Jose G. Montoya

Publication Details

  • PERIPHERAL-BLOOD MONONUCLEAR CELL HUMAN-IMMUNODEFICIENCY-VIRUS TYPE-1 PROVIRAL DNA QUANTIFICATION BY POLYMERASE CHAIN-REACTION - RELATIONSHIP TO IMMUNODEFICIENCY AND DRUG EFFECT JOURNAL OF CLINICAL MICROBIOLOGY Montoya, J. G., Wood, R., KATZENSTEIN, D., HOLODNY, M., Merigan, T. C. 1993; 31 (10): 2692-2696

    Abstract:

    Human immunodeficiency virus type 1 (HIV-1) proviral DNA from peripheral blood mononuclear cells (PBMCs) was quantitated in 61 HIV-1-seropositive individuals by a nonisotopic polymerase chain reaction assay. Primers from the gag region (SK38, SK39) were used to determine the log10 HIV-1 proviral copy number per 10(6) CD4+ T lymphocytes (peripheral blood proviral load). A standard curve was generated for each assay by using ACH-2 cell DNA. The peripheral blood proviral load was followed in 15 individuals in a longitudinal study and was measured in 45 individuals in a cross-sectional analysis. Three of four untreated patients who were followed for 14 months had stable PBMC proviral loads and CD4+ T lymphocyte counts; one untreated patient had a sustained increase in PBMC proviral load followed 5 months later by a significant decline in the CD4+ T lymphocyte count.

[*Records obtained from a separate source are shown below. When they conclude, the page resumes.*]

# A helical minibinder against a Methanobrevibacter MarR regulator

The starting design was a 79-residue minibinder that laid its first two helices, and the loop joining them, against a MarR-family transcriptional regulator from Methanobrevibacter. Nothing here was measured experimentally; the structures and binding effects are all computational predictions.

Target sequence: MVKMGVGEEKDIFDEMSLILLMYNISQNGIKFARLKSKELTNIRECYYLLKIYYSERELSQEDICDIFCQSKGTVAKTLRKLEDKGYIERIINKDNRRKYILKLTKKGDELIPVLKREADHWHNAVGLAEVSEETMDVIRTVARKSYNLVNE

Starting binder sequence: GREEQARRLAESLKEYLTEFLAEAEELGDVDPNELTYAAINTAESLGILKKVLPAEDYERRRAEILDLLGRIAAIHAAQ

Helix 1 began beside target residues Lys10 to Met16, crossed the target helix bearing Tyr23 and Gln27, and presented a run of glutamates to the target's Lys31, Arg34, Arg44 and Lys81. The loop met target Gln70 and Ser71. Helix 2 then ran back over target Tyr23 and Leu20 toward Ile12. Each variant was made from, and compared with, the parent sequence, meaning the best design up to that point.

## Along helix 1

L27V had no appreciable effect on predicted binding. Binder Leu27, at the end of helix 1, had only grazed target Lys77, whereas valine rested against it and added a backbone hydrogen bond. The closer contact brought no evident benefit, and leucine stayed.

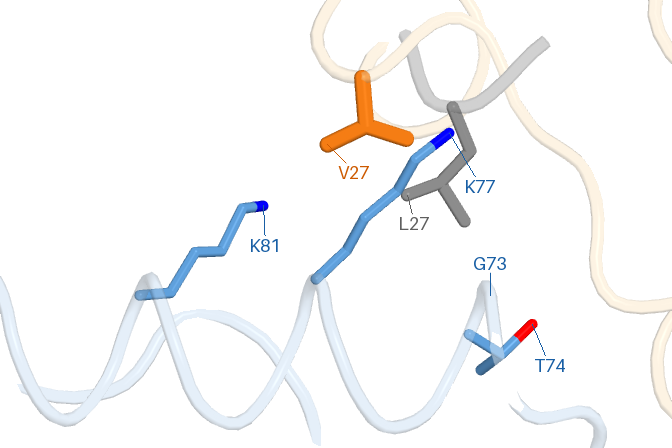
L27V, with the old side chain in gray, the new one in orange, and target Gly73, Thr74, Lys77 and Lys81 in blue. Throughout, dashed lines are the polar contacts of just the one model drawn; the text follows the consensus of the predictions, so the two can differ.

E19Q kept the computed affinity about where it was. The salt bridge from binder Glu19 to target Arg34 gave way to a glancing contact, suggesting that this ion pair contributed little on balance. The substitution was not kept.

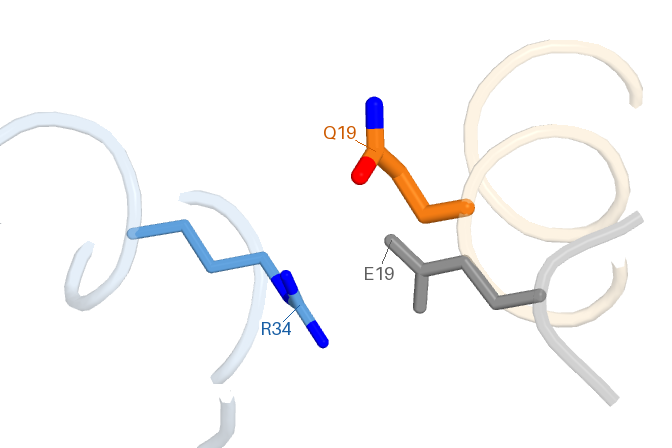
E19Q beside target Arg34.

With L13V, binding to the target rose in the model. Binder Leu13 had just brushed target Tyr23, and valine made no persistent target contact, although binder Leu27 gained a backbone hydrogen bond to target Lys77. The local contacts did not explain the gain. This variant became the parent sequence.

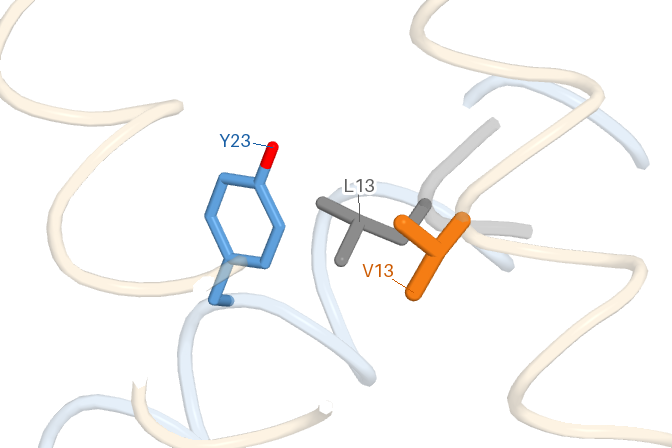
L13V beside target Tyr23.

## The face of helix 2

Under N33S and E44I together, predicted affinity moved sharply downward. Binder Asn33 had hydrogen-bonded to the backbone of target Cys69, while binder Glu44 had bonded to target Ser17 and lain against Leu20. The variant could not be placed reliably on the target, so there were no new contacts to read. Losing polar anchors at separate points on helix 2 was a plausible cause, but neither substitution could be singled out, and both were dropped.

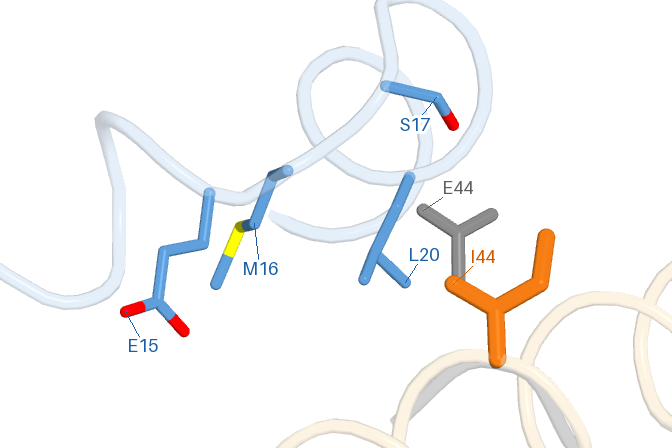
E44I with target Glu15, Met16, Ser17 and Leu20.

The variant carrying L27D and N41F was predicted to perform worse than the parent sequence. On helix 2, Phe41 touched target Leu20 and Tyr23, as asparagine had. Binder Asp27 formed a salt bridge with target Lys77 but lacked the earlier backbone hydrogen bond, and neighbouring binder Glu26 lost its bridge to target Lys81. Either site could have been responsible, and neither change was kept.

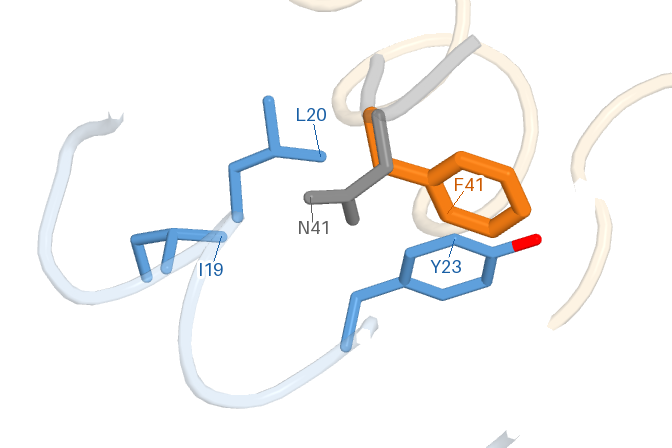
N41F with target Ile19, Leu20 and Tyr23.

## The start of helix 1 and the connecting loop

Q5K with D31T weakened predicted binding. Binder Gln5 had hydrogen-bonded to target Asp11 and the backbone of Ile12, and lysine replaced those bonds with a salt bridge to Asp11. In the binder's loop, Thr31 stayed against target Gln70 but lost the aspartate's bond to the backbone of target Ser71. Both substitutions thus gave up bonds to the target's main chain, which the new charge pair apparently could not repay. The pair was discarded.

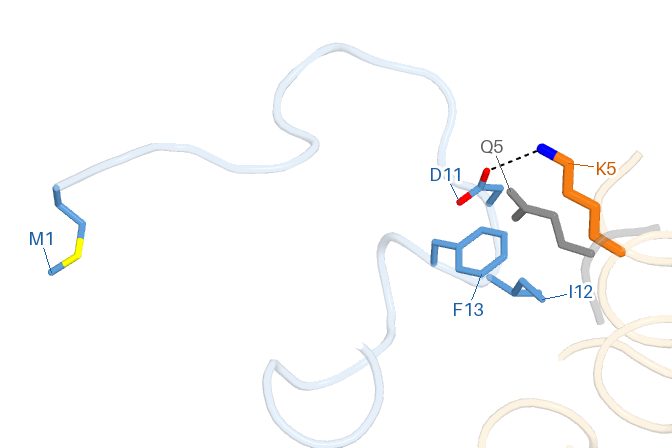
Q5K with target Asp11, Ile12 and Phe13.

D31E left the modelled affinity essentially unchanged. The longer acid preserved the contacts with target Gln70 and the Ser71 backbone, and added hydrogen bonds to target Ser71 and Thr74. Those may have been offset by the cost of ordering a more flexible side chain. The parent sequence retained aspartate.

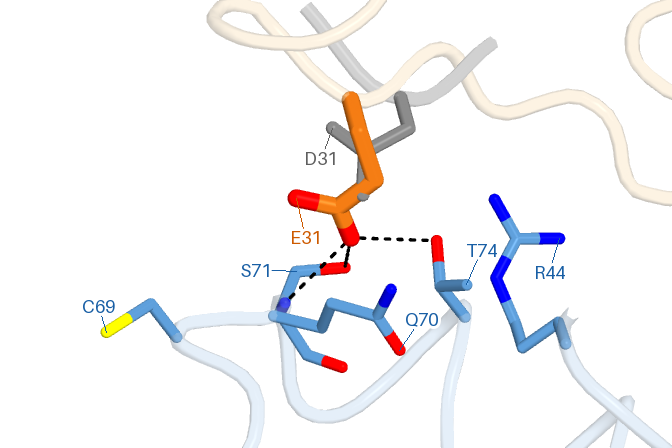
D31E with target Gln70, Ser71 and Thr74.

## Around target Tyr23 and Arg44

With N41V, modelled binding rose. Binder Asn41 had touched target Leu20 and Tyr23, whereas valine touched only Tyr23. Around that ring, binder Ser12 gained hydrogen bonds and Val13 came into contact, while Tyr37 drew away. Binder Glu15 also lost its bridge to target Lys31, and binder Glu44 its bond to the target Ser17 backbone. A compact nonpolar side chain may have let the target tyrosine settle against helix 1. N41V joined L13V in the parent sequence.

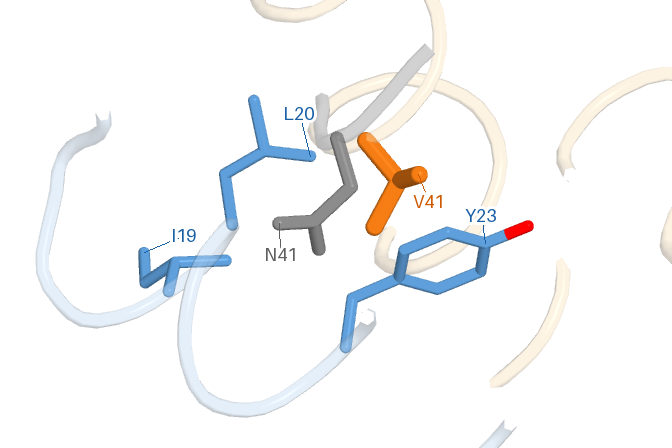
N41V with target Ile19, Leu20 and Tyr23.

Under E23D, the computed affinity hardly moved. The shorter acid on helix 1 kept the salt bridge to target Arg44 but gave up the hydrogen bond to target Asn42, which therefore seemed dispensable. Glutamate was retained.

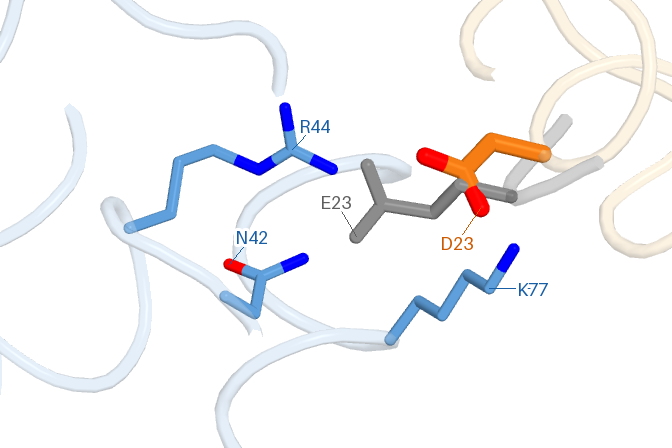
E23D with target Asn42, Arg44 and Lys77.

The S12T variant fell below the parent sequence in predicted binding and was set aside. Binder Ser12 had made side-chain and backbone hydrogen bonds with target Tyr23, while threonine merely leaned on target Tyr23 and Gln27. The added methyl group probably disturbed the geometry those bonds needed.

Eleven previously untreated individuals were monitored for 1 year following initiation of zidovudine and/or 2',3'-dideoxyinosine therapy. The mean log10 number of proviral HIV-1 copies per 10(6) CD4+ T cells decreased from 4.3 +/- 0.4 at the baseline to 3.5 +/- 0.6 after 2 to 4 months of therapy (P < 0.01). This initial 0.8 log10 fall in the PBMC proviral load after the initiation of therapy was followed by a rise in the PBMC proviral load by the sixth month of therapy. The PBMC proviral load in 45 subjects, both treated (n = 25) and untreated (n = 20), correlated inversely with the CD4+ T lymphocyte count (P < 0.01, R = 0.49). PBMC proviral DNA quantification by a nonisotopic polymerase chain reaction assay correlates with HIV-1 disease progression and could be used to monitor the effect of antiretroviral therapy.